# LeetCode 483: Smallest Good Base

I'm posting my code for a LeetCode problem. If you'd like to review, please do so. Thank you for your time!

### Problem

For an integer n, we call k>=2 a good base of n, if all digits of n base k are 1.

Now given a string representing n, you should return the smallest good base of n in string format.

### Example 1:

• Input: "13"
• Output: "3"
• Explanation: 13 base 3 is 111.

### Example 2:

• Input: "4681"
• Output: "8"
• Explanation: 4681 base 8 is 11111.

### Example 3:

• Input: "1000000000000000000"
• Output: "999999999999999999"
• Explanation: 1000000000000000000 base 999999999999999999 is 11.

### Note:

• The range of n is [3, 10^18].
• The string representing n is always valid and will not have leading zeros.

### Inputs

"1000000000000000000"
"999999999999999999"
"141038407950127511"
"836507047502348570"
"123489798271512411"
"995437985793784539"
"4681"
"4800"
"48000"
"480000"
"5120000"
"51200000"



### Outputs


"999999999999999999"
"999999999999999998"
"141038407950127510"
"836507047502348569"
"123489798271512410"
"995437985793784538"
"8"
"4799"
"47999"
"479999"
"5119999"
"51199999"


### Code

#include <cstdint>
#include <string>
#include <algorithm>

struct Solution {
std::string smallestGoodBase(const std::string n) {
std::uint_fast64_t num = (std::uint_fast64_t) std::stoull(n);
std::uint_fast64_t x = 1;

for (int bit = 62; bit > 0; --bit) {
if ((x << bit) < num) {
std::uint_fast64_t curr = binarySearch(num, bit);

if (curr) {
return std::to_string(curr);
}
}
}

return std::to_string(num - 1);
}

private:

static std::uint_fast64_t binarySearch(
const std::uint_fast64_t num,
const
std::uint_fast8_t bit
) {
const long double dnum = (long double) num;
std::uint_fast64_t lo = 1;
std::uint_fast64_t hi = (std::uint_fast64_t) (std::pow(dnum, 1.0 / bit) + 1);

while (lo < hi) {
std::uint_fast64_t mid = lo + ((hi - lo) >> 1);
std::uint_fast64_t sum = 1;
std::uint_fast64_t curr = 1;

for (std::uint_fast8_t iter = 1; iter <= bit; ++iter) {
curr *= mid;
sum += curr;
}

if (sum == num) {
return mid;

} else if (sum > num) {
hi = mid;

} else {
lo = mid + 1;
}
}

return 0;
}
};



# Don't use std::uint_fast*_t

The performance gain of these types is minimal.

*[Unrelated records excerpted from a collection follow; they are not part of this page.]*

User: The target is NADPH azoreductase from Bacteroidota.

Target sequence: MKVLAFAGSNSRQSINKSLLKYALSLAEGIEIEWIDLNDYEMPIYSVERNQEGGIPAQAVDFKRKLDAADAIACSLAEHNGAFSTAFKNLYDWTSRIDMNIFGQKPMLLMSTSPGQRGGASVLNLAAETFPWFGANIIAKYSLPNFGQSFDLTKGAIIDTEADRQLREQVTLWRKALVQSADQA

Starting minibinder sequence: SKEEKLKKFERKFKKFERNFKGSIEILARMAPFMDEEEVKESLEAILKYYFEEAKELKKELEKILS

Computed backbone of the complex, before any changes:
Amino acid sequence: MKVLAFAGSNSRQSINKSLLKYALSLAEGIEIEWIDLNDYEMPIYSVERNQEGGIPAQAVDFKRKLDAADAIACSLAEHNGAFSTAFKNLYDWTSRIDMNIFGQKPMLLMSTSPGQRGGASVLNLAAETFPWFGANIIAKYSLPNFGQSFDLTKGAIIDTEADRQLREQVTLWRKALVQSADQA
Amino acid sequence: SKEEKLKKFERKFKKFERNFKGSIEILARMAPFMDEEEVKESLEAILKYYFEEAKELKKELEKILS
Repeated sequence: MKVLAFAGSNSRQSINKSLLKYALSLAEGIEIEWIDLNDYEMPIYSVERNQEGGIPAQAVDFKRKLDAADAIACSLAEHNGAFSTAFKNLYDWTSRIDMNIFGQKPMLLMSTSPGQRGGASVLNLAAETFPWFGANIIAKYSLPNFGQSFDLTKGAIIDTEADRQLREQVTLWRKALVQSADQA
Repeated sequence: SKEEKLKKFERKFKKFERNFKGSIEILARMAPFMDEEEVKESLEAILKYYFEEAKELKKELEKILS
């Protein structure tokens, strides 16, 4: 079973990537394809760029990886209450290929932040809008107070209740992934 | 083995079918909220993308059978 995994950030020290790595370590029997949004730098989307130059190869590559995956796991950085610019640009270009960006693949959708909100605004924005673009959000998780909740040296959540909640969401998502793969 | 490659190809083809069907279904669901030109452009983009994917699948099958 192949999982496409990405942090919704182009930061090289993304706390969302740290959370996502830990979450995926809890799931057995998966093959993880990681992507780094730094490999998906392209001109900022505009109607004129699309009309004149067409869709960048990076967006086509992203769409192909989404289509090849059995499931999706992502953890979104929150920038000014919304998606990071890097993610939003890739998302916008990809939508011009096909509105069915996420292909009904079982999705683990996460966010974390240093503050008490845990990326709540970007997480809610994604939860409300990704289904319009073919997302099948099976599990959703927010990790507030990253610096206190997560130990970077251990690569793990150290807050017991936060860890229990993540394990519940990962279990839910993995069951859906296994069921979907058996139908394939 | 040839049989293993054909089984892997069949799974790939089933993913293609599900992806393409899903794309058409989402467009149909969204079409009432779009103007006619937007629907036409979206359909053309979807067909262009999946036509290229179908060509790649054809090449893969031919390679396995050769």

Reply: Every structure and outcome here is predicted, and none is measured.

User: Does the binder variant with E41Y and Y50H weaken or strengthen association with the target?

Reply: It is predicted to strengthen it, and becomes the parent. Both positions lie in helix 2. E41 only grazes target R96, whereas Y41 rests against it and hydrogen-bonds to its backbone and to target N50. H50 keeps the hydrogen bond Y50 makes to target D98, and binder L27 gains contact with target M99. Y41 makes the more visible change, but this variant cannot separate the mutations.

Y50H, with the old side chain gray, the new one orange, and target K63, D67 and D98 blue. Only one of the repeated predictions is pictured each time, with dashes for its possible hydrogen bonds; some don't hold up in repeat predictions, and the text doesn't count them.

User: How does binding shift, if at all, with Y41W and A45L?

If you really need to squeeze out the last bits of performance, it might help, but only if:

• These types are actually different from the regular std::uint*_t
• Implicit casts and integer promotions don't change the actual type used

The drawback is that the type names get very verbose. Also, can a std::uint_fast64_t actually hold an unsigned long long? The latter might very well be 128 bits long.

I suggest you stick with (unsigned) int when dealing with numbers that don't grow large (for example, for counting bits), size_t when you need to support arbitratily large counts, sizes and array indices, and other types as appropriate, such as unsigned long long to store the results of std::stoull().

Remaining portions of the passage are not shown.